By August, things in New York were getting better. Juana was returning to her own department, and the nanny was coming back to work, and Nicholas and Benny were going home. David was glad for their sakes, of course, but also he felt sad, and he could tell that Greta did too.

On Nicholas and Benny’s last afternoon, Nicholas made an extra-big grocery-store run for his parents while David and Greta took Benny and the dog for a final walk. They started up Kane Street as usual, but when they reached Noble Road, where David was accustomed to turning right, Benny and John continued straight ahead. Evidently they followed a whole different route when they walked in the afternoons. Benny slowed in front of a house David had never noticed before, and an older woman cutting hydrangeas called, “Hello there, Benny!”

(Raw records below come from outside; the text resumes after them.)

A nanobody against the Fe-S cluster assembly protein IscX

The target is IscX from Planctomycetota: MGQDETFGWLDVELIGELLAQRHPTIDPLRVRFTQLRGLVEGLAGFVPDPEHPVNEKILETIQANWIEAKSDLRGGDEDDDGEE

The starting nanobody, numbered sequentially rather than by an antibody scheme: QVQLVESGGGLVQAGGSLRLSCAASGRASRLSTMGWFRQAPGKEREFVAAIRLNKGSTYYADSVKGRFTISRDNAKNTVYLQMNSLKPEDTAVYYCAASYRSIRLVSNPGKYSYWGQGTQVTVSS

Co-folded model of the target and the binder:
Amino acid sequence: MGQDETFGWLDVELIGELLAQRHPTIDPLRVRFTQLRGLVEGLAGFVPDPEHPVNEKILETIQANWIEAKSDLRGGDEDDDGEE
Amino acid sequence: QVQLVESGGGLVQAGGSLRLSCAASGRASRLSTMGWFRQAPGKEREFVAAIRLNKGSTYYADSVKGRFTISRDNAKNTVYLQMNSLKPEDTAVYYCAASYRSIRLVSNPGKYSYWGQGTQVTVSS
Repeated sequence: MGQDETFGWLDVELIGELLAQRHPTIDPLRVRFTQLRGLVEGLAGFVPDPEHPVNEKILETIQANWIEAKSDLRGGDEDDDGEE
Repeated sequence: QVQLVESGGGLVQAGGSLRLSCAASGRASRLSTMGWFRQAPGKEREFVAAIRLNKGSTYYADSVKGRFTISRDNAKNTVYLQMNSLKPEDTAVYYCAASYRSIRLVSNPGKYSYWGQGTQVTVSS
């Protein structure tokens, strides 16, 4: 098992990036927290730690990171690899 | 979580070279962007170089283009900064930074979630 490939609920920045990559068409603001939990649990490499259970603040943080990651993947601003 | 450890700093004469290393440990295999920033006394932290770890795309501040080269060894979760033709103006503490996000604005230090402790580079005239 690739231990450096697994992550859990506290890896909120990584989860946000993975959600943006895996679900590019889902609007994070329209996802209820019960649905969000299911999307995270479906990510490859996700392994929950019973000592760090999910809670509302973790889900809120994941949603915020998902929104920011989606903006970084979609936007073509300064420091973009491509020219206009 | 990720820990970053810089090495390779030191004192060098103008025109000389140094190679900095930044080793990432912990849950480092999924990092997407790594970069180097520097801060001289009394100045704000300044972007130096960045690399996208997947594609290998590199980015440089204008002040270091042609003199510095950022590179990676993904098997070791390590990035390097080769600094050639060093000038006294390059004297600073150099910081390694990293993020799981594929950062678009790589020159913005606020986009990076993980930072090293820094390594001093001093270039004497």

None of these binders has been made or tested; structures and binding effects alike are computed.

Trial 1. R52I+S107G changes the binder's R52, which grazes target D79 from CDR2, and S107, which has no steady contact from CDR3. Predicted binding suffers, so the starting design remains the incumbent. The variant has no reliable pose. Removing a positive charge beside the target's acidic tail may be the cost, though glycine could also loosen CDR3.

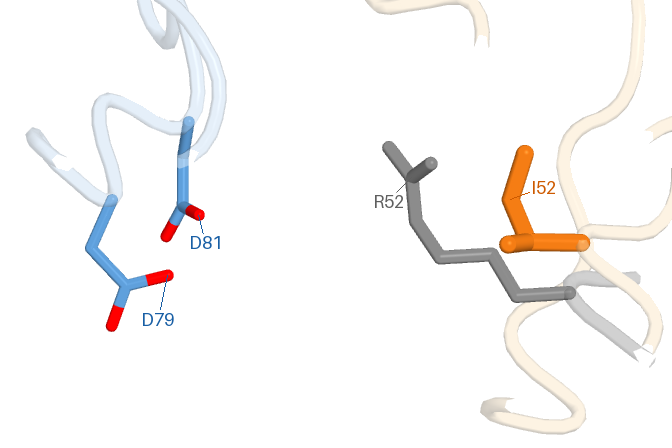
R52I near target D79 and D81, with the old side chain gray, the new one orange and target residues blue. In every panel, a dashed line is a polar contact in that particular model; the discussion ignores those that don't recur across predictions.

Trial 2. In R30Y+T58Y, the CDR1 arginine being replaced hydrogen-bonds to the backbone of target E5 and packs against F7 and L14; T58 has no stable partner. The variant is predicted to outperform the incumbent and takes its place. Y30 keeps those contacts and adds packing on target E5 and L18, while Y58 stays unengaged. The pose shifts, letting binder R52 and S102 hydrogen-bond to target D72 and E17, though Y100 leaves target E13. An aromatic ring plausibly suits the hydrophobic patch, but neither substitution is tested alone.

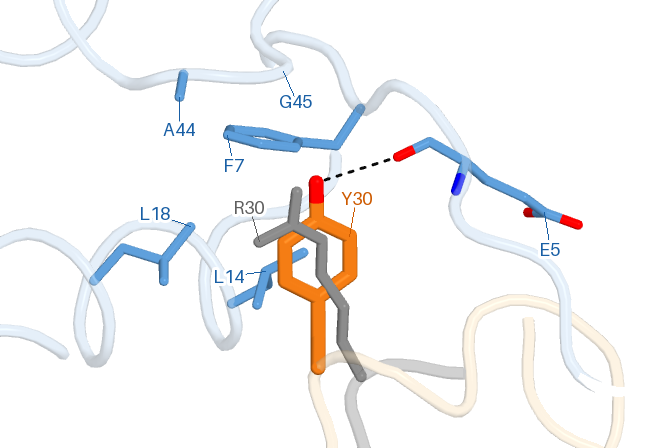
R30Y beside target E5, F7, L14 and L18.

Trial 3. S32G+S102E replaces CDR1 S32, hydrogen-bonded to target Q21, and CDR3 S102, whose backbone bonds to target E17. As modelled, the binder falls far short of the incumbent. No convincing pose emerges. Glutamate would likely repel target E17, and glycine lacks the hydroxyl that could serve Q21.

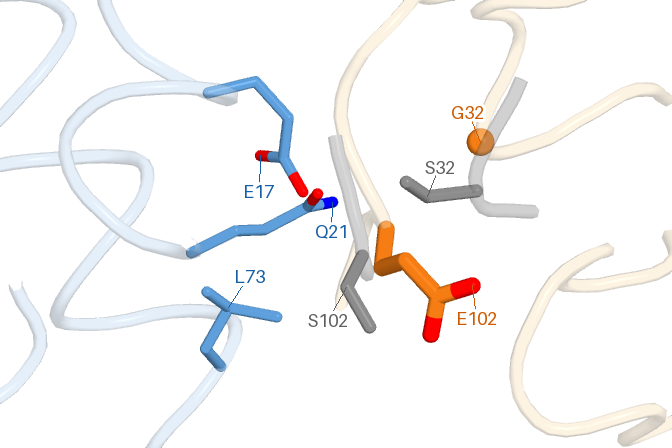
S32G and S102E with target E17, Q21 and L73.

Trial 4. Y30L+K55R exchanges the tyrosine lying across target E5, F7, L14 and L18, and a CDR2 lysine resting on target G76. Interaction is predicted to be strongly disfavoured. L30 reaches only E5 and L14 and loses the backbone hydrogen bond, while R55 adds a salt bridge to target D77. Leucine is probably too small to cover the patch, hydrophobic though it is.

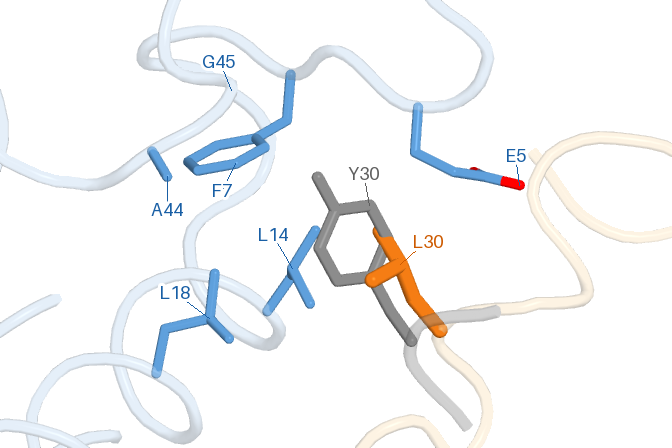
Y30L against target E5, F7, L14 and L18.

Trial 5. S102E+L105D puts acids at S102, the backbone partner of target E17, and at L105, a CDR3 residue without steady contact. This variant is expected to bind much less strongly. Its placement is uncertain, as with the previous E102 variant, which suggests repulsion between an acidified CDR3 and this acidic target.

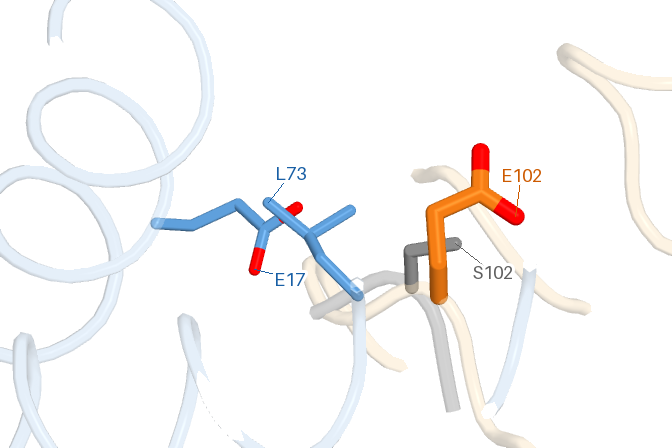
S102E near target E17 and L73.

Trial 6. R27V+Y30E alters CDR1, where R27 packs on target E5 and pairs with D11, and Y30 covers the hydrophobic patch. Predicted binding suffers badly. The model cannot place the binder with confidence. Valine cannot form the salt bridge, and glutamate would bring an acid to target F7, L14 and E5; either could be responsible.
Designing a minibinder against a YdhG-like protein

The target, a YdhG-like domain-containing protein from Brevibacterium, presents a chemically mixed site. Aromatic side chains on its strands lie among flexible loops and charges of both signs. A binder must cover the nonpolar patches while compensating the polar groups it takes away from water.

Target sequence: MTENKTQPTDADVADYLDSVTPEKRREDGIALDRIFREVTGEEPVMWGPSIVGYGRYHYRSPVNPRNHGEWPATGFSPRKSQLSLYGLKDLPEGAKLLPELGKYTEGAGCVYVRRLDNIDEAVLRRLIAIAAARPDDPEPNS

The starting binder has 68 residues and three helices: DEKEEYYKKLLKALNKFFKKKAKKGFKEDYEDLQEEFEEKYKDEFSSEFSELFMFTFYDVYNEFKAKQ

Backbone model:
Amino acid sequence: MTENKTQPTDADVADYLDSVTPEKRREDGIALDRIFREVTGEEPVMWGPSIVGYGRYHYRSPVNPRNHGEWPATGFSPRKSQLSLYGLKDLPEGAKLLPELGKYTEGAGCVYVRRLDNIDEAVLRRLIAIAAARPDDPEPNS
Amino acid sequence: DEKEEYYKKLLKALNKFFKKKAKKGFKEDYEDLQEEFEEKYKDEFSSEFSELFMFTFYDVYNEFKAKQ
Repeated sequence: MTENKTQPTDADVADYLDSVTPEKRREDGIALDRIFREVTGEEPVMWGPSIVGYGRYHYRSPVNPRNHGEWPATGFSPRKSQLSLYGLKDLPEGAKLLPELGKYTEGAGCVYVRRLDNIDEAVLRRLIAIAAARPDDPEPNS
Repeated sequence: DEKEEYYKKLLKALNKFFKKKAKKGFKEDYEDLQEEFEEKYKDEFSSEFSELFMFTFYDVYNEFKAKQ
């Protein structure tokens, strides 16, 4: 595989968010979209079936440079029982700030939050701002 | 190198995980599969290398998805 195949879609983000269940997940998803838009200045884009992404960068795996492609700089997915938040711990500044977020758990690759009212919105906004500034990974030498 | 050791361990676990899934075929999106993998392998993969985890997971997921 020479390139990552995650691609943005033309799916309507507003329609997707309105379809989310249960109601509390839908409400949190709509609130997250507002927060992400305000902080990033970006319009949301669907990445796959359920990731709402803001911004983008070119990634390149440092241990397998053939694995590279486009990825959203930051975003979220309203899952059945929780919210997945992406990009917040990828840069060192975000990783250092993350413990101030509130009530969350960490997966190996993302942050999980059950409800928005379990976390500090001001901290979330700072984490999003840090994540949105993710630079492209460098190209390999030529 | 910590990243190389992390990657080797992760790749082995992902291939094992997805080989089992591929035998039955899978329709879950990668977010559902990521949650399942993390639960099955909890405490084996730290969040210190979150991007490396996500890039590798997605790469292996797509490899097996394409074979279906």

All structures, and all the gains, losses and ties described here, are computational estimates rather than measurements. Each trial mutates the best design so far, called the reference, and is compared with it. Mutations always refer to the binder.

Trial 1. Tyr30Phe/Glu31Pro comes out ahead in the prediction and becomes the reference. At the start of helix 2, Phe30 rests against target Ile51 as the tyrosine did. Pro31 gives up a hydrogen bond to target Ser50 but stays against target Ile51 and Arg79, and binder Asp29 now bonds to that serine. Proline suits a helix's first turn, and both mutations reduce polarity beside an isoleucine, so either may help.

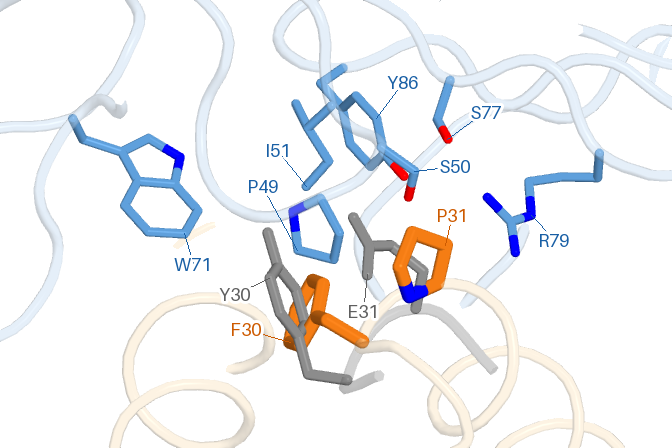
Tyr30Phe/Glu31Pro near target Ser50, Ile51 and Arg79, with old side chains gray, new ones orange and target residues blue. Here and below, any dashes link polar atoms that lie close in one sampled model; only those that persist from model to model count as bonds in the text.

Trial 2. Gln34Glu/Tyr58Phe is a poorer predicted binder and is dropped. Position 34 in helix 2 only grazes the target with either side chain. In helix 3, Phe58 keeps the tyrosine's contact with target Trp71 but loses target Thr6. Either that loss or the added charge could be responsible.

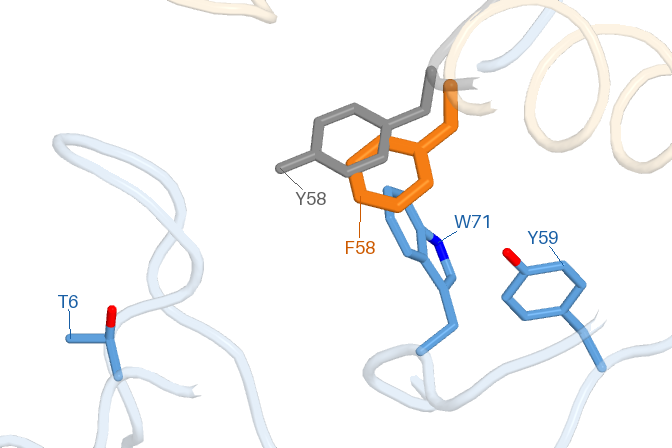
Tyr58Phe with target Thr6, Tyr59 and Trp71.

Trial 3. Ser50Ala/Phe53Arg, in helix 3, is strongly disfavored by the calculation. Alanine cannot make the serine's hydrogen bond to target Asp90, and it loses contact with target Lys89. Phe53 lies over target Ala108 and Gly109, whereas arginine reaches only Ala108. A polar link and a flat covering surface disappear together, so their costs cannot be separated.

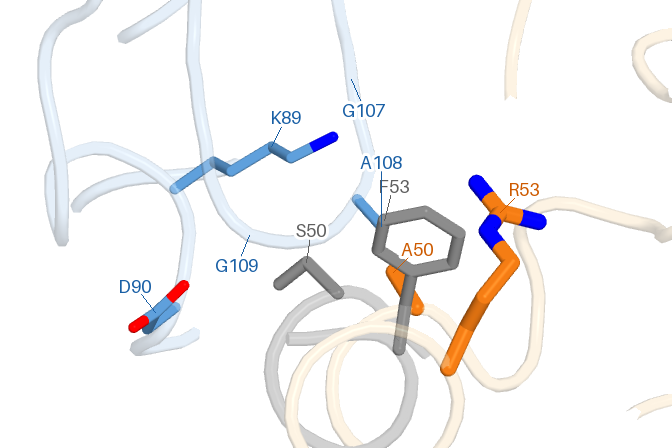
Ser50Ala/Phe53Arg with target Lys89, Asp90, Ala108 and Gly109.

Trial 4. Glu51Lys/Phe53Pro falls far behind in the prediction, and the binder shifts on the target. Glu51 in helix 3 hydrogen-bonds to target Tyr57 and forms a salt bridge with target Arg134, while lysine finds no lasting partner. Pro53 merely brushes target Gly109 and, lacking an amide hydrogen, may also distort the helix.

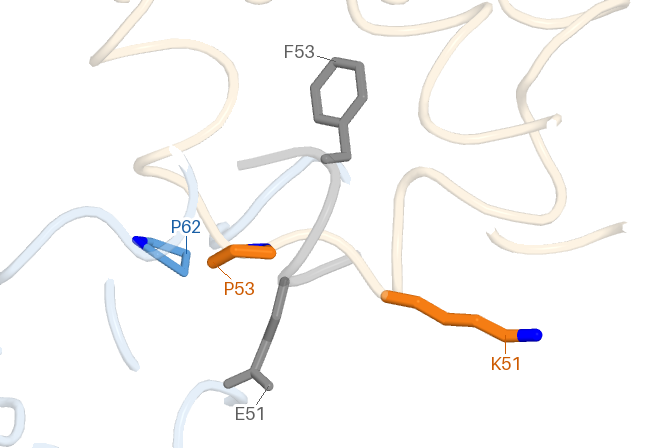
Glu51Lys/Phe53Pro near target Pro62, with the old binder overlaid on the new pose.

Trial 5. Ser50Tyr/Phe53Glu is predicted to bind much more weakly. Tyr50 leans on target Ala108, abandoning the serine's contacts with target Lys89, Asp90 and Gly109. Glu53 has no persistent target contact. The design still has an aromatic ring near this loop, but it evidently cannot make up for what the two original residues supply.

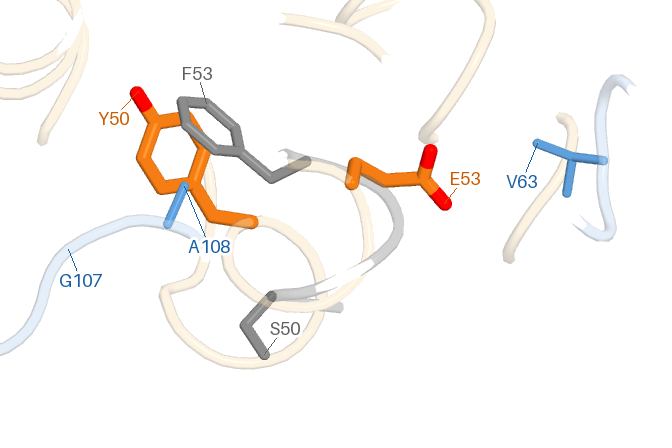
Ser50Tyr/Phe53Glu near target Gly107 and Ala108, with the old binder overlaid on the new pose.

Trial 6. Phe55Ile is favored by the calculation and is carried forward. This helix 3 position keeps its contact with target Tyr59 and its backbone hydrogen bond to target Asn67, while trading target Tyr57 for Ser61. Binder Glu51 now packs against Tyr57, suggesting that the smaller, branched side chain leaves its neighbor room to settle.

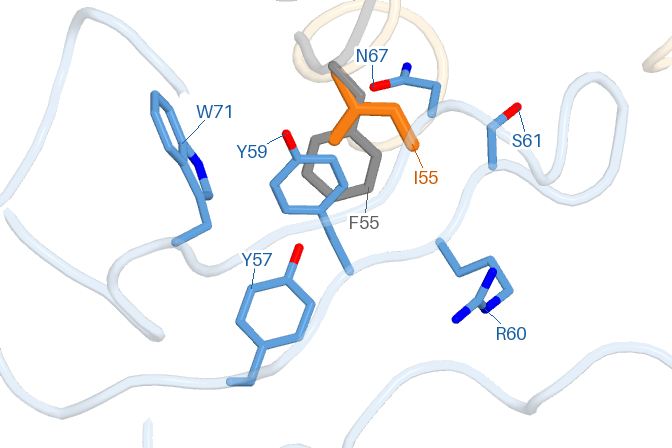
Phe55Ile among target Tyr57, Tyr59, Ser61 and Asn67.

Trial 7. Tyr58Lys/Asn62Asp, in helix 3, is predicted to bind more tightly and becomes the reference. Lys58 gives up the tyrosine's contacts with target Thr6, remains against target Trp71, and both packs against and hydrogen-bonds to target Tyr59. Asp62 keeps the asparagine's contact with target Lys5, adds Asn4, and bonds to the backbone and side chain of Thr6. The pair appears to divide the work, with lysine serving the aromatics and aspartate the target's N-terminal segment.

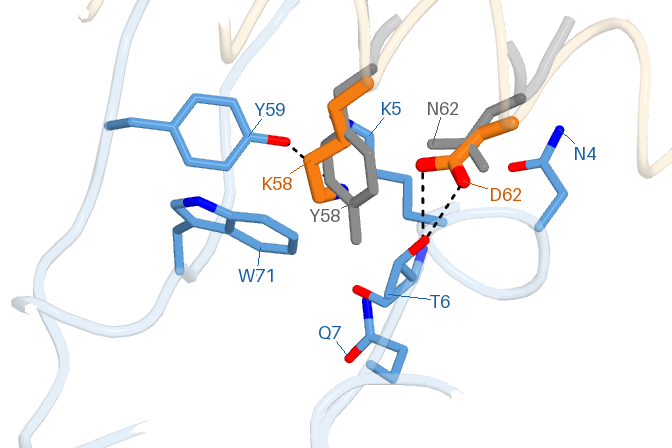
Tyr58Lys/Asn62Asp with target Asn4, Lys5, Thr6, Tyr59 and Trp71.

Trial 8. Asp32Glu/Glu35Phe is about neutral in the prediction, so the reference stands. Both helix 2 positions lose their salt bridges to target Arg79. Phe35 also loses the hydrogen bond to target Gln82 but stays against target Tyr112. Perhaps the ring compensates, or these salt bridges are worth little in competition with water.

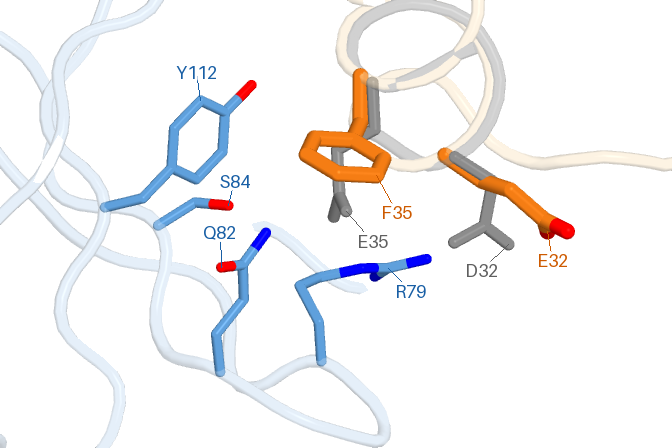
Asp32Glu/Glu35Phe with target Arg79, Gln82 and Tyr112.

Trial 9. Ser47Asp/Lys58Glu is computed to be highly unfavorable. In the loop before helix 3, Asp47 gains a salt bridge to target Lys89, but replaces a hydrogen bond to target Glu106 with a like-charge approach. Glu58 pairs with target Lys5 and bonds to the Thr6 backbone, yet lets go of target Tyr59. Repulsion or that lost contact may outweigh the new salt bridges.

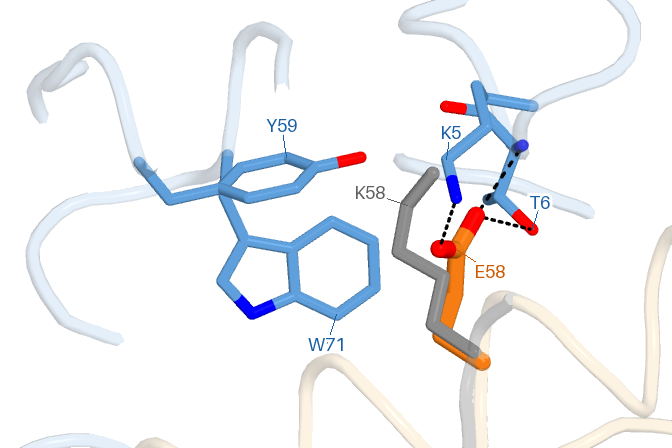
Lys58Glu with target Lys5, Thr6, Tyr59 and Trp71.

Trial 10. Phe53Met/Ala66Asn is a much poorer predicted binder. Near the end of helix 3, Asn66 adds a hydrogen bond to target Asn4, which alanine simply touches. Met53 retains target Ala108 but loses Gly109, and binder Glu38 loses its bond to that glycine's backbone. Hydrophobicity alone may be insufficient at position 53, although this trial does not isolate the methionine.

“Hi,” Benny said. “Me and my dad are going home to see my mom tomorrow.”

“You are! Well, isn’t that nice!” She turned to David and Greta. “I know you’ll miss them.”

“We certainly will,” Greta said, but by then Benny was on his way again, flinging a “Bye!” over his shoulder, so David and Greta gave the woman an apologetic wave and turned to follow him.

Approaching the next corner, Benny stopped short, and John stopped too and settled on his haunches. When David and Greta caught up, they found Benny fixated on a bumblebee that was hovering in front of his face. “Just keep walking,” David advised him. “He’s not going to sting you.”

“I think he is,” Benny said.

“No, he’s only warning you off. See those other bees, on the rosebush? He’s protecting them.”

Benny didn’t seem persuaded.

“Want to hear something interesting?” David asked him. “You notice how he’s hanging there right in front of your eyes, right? Well, think about it. That means he knows your eyes are the part of you that will see him. He’s figured out where humans’ true selves are, you might say.”